Without the images, print all the entries below exactly as given.

**MATERIAL FOR THIS TASK**
◇ ◇ ◇ ◇ ◇ ◇ ◇

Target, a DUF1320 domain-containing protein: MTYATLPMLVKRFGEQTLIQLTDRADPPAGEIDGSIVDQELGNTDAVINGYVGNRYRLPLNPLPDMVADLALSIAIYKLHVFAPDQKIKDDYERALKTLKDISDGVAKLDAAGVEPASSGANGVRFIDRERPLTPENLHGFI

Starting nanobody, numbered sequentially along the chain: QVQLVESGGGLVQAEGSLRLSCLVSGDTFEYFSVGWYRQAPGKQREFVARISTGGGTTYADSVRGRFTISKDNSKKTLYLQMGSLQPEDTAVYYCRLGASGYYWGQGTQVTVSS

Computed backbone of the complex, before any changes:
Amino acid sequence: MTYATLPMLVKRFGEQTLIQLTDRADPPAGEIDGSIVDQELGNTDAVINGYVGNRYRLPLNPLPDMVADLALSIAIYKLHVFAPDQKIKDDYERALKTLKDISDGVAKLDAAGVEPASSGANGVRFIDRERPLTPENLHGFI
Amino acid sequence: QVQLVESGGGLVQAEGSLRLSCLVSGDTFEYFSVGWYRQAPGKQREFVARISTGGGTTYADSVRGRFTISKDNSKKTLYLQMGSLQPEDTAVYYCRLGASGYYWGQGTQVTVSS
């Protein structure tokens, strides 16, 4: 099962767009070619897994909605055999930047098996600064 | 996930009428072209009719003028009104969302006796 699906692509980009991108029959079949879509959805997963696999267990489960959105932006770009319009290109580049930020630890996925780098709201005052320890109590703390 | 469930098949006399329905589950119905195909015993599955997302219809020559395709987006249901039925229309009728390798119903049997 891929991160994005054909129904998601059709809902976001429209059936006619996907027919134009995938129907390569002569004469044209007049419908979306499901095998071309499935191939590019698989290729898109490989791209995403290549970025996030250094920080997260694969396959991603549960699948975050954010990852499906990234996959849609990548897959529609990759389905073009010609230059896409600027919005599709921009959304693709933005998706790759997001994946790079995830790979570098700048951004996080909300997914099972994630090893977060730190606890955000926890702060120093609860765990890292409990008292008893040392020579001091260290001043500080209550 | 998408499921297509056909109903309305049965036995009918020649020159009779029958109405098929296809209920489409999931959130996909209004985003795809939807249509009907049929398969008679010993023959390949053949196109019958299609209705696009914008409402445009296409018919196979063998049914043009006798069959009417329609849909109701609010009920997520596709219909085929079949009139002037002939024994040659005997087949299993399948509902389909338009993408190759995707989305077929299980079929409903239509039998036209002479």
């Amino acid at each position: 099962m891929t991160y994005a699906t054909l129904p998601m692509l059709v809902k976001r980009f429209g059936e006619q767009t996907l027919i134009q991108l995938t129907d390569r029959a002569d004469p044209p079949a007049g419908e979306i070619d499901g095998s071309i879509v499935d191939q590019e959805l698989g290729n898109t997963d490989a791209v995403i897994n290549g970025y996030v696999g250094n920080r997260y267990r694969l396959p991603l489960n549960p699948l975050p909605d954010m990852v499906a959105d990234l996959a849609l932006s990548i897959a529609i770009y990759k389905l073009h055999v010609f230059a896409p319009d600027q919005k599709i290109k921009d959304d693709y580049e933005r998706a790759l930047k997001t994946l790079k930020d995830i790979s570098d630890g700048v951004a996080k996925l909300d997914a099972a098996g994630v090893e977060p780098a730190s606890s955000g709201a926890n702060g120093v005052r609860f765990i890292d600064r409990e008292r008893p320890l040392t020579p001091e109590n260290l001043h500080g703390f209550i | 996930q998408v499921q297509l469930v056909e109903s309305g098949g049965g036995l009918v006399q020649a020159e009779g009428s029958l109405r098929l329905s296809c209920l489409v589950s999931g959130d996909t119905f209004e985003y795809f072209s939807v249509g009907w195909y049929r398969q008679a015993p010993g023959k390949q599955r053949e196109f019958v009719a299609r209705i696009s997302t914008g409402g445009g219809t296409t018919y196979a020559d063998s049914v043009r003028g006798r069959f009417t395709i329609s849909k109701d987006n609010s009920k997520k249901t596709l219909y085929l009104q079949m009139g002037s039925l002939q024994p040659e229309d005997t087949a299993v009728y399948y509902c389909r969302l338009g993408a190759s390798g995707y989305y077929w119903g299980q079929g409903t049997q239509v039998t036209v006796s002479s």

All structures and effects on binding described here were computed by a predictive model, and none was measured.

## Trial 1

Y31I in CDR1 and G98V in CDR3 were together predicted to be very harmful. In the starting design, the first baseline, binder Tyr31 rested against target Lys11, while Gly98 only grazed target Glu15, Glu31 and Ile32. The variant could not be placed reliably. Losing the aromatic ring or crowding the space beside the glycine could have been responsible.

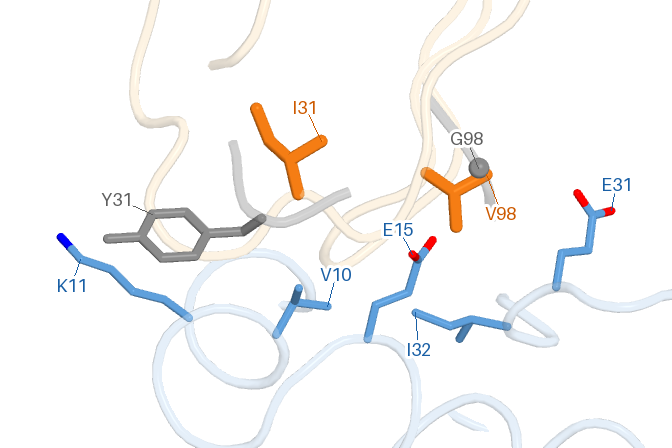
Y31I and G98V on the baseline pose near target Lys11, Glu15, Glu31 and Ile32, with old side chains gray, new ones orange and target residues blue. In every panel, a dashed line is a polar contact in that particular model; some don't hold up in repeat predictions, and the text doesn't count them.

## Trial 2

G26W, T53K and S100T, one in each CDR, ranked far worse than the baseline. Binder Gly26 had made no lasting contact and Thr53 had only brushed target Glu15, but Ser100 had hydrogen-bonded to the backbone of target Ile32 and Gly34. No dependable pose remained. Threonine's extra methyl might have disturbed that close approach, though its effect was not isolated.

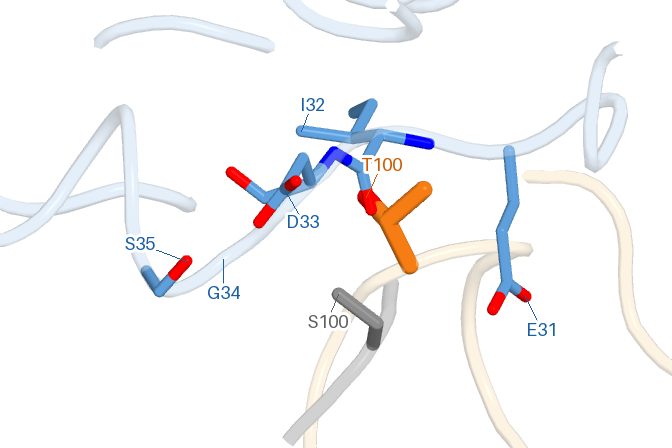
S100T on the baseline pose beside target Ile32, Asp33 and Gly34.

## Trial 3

◇ ◇ ◇ ◇ ◇ ◇ ◇

**WRITTEN ANSWER**
Target, a DUF1320 domain-containing protein: MTYATLPMLVKRFGEQTLIQLTDRADPPAGEIDGSIVDQELGNTDAVINGYVGNRYRLPLNPLPDMVADLALSIAIYKLHVFAPDQKIKDDYERALKTLKDISDGVAKLDAAGVEPASSGANGVRFIDRERPLTPENLHGFI

Starting nanobody, numbered sequentially along the chain: QVQLVESGGGLVQAEGSLRLSCLVSGDTFEYFSVGWYRQAPGKQREFVARISTGGGTTYADSVRGRFTISKDNSKKTLYLQMGSLQPEDTAVYYCRLGASGYYWGQGTQVTVSS

Computed backbone of the complex, before any changes:
Amino acid sequence: MTYATLPMLVKRFGEQTLIQLTDRADPPAGEIDGSIVDQELGNTDAVINGYVGNRYRLPLNPLPDMVADLALSIAIYKLHVFAPDQKIKDDYERALKTLKDISDGVAKLDAAGVEPASSGANGVRFIDRERPLTPENLHGFI
Amino acid sequence: QVQLVESGGGLVQAEGSLRLSCLVSGDTFEYFSVGWYRQAPGKQREFVARISTGGGTTYADSVRGRFTISKDNSKKTLYLQMGSLQPEDTAVYYCRLGASGYYWGQGTQVTVSS
């Protein structure tokens, strides 16, 4: 099962767009070619897994909605055999930047098996600064 | 996930009428072209009719003028009104969302006796 699906692509980009991108029959079949879509959805997963696999267990489960959105932006770009319009290109580049930020630890996925780098709201005052320890109590703390 | 469930098949006399329905589950119905195909015993599955997302219809020559395709987006249901039925229309009728390798119903049997 891929991160994005054909129904998601059709809902976001429209059936006619996907027919134009995938129907390569002569004469044209007049419908979306499901095998071309499935191939590019698989290729898109490989791209995403290549970025996030250094920080997260694969396959991603549960699948975050954010990852499906990234996959849609990548897959529609990759389905073009010609230059896409600027919005599709921009959304693709933005998706790759997001994946790079995830790979570098700048951004996080909300997914099972994630090893977060730190606890955000926890702060120093609860765990890292409990008292008893040392020579001091260290001043500080209550 | 998408499921297509056909109903309305049965036995009918020649020159009779029958109405098929296809209920489409999931959130996909209004985003795809939807249509009907049929398969008679010993023959390949053949196109019958299609209705696009914008409402445009296409018919196979063998049914043009006798069959009417329609849909109701609010009920997520596709219909085929079949009139002037002939024994040659005997087949299993399948509902389909338009993408190759995707989305077929299980079929409903239509039998036209002479």
């Amino acid at each position: 099962m891929t991160y994005a699906t054909l129904p998601m692509l059709v809902k976001r980009f429209g059936e006619q767009t996907l027919i134009q991108l995938t129907d390569r029959a002569d004469p044209p079949a007049g419908e979306i070619d499901g095998s071309i879509v499935d191939q590019e959805l698989g290729n898109t997963d490989a791209v995403i897994n290549g970025y996030v696999g250094n920080r997260y267990r694969l396959p991603l489960n549960p699948l975050p909605d954010m990852v499906a959105d990234l996959a849609l932006s990548i897959a529609i770009y990759k389905l073009h055999v010609f230059a896409p319009d600027q919005k599709i290109k921009d959304d693709y580049e933005r998706a790759l930047k997001t994946l790079k930020d995830i790979s570098d630890g700048v951004a996080k996925l909300d997914a099972a098996g994630v090893e977060p780098a730190s606890s955000g709201a926890n702060g120093v005052r609860f765990i890292d600064r409990e008292r008893p320890l040392t020579p001091e109590n260290l001043h500080g703390f209550i | 996930q998408v499921q297509l469930v056909e109903s309305g098949g049965g036995l009918v006399q020649a020159e009779g009428s029958l109405r098929l329905s296809c209920l489409v589950s999931g959130d996909t119905f209004e985003y795809f072209s939807v249509g009907w195909y049929r398969q008679a015993p010993g023959k390949q599955r053949e196109f019958v009719a299609r209705i696009s997302t914008g409402g445009g219809t296409t018919y196979a020559d063998s049914v043009r003028g006798r069959f009417t395709i329609s849909k109701d987006n609010s009920k997520k249901t596709l219909y085929l009104q079949m009139g002037s039925l002939q024994p040659e229309d005997t087949a299993v009728y399948y509902c389909r969302l338009g993408a190759s390798g995707y989305y077929w119903g299980q079929g409903t049997q239509v039998t036209v006796s002479s």

All structures and effects on binding described here were computed by a predictive model, and none was measured.

## Trial 1

Y31I in CDR1 and G98V in CDR3 were together predicted to be very harmful. In the starting design, the first baseline, binder Tyr31 rested against target Lys11, while Gly98 only grazed target Glu15, Glu31 and Ile32. The variant could not be placed reliably. Losing the aromatic ring or crowding the space beside the glycine could have been responsible.

Y31I and G98V on the baseline pose near target Lys11, Glu15, Glu31 and Ile32, with old side chains gray, new ones orange and target residues blue. In every panel, a dashed line is a polar contact in that particular model; some don't hold up in repeat predictions, and the text doesn't count them.

## Trial 2

G26W, T53K and S100T, one in each CDR, ranked far worse than the baseline. Binder Gly26 had made no lasting contact and Thr53 had only brushed target Glu15, but Ser100 had hydrogen-bonded to the backbone of target Ile32 and Gly34. No dependable pose remained. Threonine's extra methyl might have disturbed that close approach, though its effect was not isolated.

S100T on the baseline pose beside target Ile32, Asp33 and Gly34.

## Trial 3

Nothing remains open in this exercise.